I was so interested to know what it was like to work with Robin Williams and his impression was the same as yours. He felt the darkness. Williams was nominated for an Emmy for that performance most deservedly. You and Mills also won very deservedly.
It is a special gift for a writer or performer to lay bare the rawness of painful human experience for public consumption, wherein we feel extremes of emotion. One must be willing to not only go there but to be there and clearly it takes a toll on the performer – Phillip Seymour Hoffman comes to mind as does Heath Ledger.
I worked with Mills when he went to dark places in his writing and I saw him create distractions to manage it, but I also saw him inspired and excited by the truth of it.

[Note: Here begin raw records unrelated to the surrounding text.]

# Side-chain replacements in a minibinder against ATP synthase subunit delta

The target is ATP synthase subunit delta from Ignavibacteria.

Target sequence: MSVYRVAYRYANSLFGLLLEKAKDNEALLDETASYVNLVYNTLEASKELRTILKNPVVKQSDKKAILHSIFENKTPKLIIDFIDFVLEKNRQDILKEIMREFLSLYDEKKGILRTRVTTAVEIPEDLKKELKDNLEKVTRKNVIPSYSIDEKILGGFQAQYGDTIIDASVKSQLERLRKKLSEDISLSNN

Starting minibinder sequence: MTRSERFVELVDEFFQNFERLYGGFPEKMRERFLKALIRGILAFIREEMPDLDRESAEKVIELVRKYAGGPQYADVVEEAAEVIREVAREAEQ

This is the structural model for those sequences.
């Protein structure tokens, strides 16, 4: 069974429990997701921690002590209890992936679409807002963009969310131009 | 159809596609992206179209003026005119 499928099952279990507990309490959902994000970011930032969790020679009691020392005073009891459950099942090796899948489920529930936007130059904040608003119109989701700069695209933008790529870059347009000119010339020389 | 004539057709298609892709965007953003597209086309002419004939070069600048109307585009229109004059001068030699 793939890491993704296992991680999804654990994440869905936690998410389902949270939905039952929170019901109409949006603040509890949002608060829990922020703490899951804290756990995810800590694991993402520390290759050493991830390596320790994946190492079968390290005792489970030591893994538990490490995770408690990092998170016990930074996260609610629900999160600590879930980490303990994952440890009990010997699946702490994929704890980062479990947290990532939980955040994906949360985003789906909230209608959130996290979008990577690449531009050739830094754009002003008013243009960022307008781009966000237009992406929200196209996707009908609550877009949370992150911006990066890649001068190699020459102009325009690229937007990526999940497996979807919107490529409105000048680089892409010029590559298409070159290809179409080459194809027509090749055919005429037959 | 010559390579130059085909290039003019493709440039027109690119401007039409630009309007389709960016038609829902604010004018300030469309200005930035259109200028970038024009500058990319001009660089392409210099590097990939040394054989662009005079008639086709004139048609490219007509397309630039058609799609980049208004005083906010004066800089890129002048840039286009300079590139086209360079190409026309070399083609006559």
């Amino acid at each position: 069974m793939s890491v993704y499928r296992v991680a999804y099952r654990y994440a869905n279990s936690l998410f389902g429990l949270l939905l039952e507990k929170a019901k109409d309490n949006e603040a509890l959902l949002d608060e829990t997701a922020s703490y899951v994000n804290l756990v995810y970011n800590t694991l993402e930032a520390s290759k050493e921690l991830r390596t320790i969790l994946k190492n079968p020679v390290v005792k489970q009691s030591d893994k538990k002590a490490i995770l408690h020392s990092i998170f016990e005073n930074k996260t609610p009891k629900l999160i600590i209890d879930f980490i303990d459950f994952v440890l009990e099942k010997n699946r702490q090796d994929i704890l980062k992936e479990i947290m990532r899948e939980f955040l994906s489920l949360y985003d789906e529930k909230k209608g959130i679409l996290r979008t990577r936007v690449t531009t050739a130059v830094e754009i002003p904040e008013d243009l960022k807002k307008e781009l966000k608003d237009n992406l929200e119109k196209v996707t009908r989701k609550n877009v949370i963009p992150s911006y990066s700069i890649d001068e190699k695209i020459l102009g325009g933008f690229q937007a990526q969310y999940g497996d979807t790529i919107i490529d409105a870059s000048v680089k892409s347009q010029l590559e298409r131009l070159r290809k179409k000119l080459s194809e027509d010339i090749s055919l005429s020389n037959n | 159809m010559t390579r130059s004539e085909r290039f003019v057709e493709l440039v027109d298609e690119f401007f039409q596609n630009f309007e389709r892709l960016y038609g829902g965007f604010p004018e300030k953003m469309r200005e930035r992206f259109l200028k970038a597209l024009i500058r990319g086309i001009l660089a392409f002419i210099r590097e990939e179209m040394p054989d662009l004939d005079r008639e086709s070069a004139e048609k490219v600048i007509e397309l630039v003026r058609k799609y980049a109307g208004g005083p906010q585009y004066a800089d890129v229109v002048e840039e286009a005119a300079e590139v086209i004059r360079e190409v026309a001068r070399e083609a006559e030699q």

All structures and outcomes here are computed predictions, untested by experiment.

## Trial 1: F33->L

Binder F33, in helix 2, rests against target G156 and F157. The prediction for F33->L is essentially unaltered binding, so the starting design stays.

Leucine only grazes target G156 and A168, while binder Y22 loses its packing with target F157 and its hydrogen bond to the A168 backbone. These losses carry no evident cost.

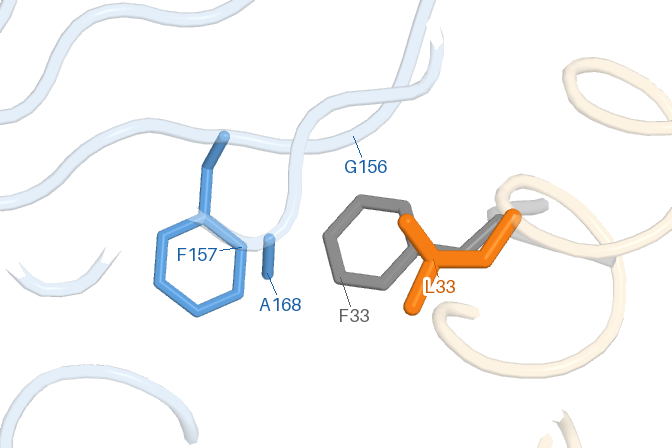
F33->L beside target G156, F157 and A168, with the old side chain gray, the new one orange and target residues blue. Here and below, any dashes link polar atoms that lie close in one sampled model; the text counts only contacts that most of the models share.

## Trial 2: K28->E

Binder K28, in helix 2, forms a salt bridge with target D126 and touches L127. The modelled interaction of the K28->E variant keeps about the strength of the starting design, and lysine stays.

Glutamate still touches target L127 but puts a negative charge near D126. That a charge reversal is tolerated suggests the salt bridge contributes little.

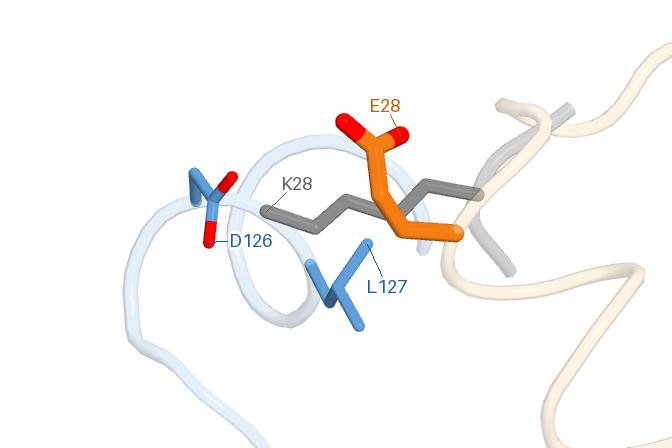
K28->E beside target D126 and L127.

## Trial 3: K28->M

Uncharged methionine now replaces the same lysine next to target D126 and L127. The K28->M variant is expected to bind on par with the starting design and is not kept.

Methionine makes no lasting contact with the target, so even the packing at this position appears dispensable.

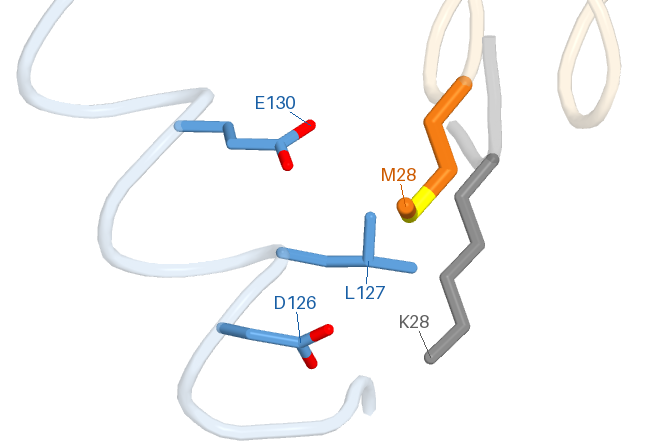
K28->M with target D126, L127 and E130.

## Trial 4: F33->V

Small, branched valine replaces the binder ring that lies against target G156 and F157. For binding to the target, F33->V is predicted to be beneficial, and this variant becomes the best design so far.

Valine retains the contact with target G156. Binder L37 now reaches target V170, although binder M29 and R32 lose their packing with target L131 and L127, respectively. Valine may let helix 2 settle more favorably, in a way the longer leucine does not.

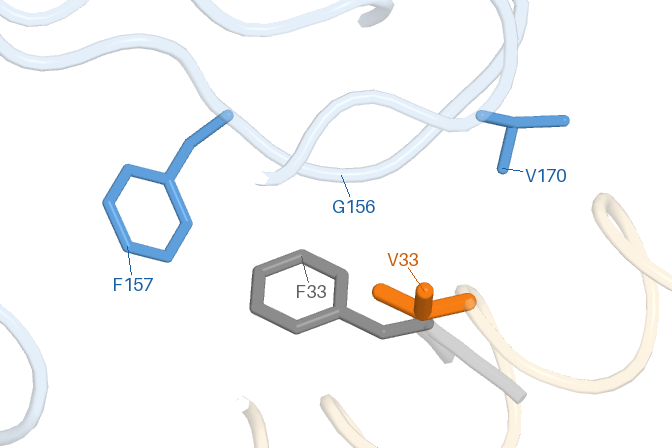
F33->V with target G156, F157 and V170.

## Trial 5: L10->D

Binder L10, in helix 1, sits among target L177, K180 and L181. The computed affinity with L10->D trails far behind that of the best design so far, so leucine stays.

It seems like the creative voices who lift us up and make us feel connected to our lives and each other through their artistry are the hardest to let go – I feel so sad for Robin Williams family and friends and for all of us because he will not be here to create more “moments”, but I am very grateful for the body of work he left behind.
P.S. Can just anyone go and look at the death dollhouses? I have occasion to come through Baltimore and that’s something I would really like to see the next time I come through town.
Very kind. But I recall nothing about any Emmy for that script. Perhaps I was misinformed.
I do miss David, though. Rarely a day goes by.
If you call the OCME and speak with someone there, I’m guessing they will arrange for you to visit the Nutshell dioramas. I assume they are still displayed, though it has been some years since I was in the medical examiner’s office to check.
My oldtimers confusion – that was the Corner you guys won for but he still always said he wouldn’t have made the jump into TV if you hadn’t given him the opportunity on that Homicide gig.
DM is one of the unforgettables for sure.
Thanks for the info on the dioramas.